▸ **MATERIAL PROVIDED**:
********************

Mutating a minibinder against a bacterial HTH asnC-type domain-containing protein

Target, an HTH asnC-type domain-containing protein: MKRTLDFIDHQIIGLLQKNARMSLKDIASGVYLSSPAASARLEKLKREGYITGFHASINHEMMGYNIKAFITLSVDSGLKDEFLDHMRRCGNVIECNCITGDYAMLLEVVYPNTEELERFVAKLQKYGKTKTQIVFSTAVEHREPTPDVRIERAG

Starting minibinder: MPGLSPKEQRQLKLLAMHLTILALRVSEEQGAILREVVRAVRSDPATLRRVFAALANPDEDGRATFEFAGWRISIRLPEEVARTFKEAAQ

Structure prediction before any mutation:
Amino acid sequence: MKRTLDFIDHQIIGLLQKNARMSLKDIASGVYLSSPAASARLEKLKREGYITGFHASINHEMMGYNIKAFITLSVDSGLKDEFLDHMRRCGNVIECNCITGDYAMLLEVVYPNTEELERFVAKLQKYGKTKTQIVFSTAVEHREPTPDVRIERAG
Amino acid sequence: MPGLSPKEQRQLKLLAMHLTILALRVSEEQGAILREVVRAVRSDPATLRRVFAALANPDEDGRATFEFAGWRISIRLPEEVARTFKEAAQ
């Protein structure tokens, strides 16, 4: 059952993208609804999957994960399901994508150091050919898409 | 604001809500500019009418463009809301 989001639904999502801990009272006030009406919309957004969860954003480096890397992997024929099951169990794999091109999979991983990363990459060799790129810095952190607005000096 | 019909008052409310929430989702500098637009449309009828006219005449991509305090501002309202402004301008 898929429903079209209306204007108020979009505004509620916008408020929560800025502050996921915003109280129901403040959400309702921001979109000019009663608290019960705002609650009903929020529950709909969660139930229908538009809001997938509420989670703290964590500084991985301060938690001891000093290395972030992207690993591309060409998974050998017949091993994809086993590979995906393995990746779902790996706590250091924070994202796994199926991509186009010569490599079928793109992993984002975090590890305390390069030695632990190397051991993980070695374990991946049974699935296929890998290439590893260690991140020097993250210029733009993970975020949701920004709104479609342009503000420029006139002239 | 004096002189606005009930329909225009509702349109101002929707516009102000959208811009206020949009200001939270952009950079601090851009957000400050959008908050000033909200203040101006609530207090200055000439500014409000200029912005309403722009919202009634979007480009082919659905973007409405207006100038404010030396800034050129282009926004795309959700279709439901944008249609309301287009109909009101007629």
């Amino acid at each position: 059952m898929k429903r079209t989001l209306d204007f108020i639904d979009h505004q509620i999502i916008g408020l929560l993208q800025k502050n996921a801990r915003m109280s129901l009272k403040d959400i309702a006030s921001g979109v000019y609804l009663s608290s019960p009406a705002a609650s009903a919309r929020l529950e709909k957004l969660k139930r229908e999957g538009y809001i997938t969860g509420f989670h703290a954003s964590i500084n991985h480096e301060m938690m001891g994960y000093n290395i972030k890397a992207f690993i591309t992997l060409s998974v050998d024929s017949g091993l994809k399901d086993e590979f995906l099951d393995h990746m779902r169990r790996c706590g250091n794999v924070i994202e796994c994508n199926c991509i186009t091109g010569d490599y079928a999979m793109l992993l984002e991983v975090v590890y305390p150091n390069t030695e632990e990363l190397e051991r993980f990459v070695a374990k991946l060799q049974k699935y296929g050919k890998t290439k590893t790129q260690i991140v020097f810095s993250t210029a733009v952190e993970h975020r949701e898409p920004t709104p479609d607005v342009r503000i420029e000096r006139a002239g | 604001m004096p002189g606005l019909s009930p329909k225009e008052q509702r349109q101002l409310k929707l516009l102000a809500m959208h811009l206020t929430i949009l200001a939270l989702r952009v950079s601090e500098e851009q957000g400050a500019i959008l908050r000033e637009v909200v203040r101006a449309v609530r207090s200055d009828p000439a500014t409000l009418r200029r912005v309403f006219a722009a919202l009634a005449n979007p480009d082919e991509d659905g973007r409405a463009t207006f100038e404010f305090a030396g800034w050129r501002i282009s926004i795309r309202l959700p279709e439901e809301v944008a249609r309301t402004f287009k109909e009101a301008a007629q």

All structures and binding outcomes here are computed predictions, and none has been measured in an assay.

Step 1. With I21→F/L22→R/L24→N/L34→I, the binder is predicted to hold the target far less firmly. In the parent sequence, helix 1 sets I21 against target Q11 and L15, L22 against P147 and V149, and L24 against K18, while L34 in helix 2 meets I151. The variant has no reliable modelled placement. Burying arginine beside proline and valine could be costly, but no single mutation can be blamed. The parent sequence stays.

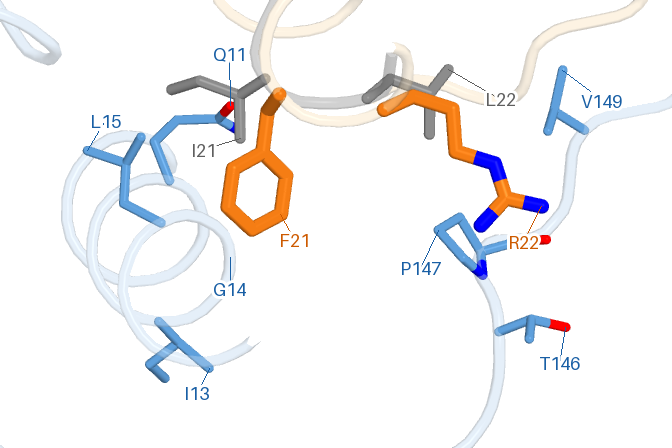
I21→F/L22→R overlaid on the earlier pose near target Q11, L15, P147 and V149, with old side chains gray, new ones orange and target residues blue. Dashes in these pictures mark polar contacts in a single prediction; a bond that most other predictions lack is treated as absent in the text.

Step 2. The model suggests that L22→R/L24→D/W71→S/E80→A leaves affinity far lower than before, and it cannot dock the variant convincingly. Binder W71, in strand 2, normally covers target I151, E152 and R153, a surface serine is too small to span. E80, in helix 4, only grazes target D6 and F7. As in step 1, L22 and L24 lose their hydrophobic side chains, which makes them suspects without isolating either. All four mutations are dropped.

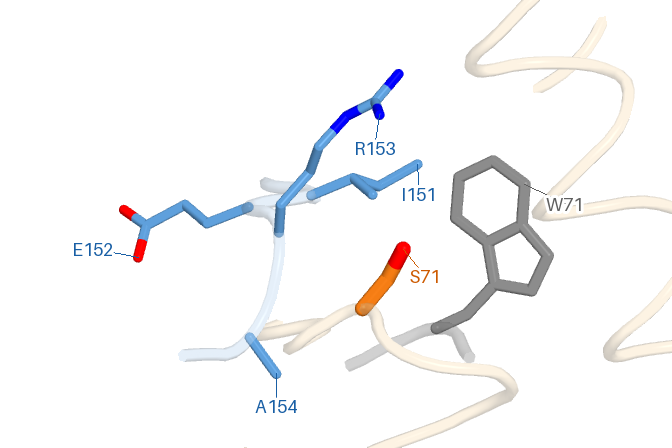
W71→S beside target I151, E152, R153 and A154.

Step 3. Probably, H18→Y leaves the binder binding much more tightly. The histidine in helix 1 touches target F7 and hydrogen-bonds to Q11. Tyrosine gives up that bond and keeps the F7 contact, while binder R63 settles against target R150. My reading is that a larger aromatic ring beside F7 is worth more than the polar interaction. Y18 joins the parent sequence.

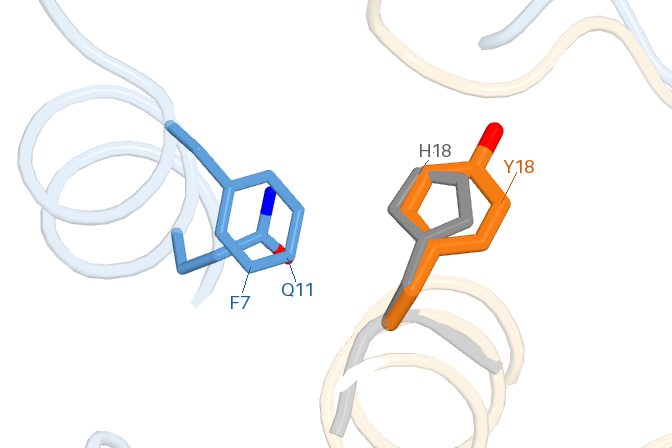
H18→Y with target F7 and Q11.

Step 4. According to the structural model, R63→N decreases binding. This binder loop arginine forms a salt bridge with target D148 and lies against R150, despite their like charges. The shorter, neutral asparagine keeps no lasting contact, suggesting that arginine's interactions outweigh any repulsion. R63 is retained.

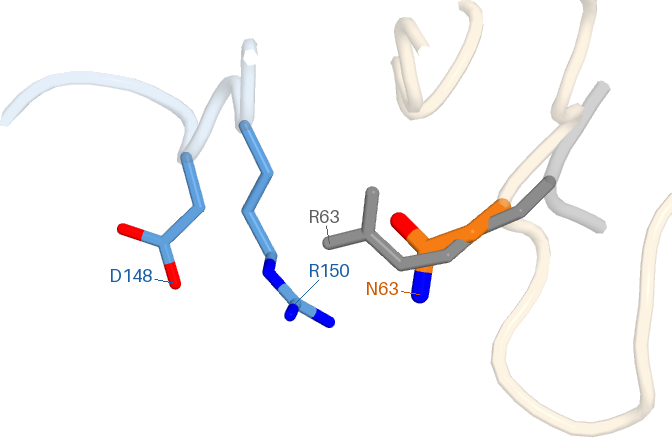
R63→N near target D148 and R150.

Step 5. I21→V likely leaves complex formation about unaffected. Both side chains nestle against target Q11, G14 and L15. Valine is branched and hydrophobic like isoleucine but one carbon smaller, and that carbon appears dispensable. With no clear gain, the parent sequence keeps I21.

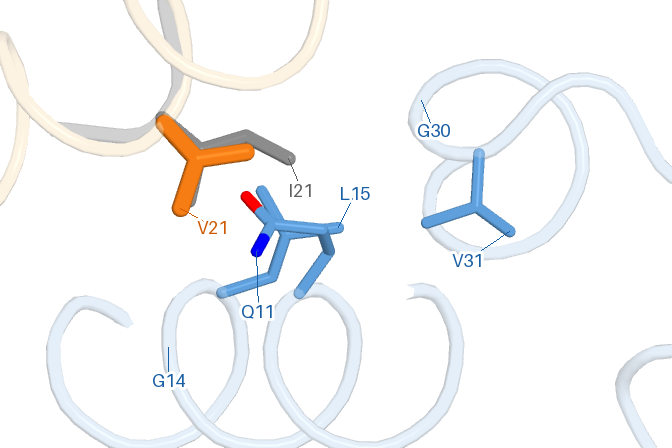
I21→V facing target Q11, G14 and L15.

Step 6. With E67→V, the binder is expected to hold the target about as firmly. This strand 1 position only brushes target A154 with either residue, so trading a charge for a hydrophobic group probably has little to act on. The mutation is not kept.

********************

▸ **TASK TO COMPLETE**: Gather each line from the listing above that holds "asnC".

▸ **RESULT BELOW**:
Mutating a minibinder against a bacterial HTH asnC-type domain-containing protein
Target, an HTH asnC-type domain-containing protein: MKRTLDFIDHQIIGLLQKNARMSLKDIASGVYLSSPAASARLEKLKREGYITGFHASINHEMMGYNIKAFITLSVDSGLKDEFLDHMRRCGNVIECNCITGDYAMLLEVVYPNTEELERFVAKLQKYGKTKTQIVFSTAVEHREPTPDVRIERAG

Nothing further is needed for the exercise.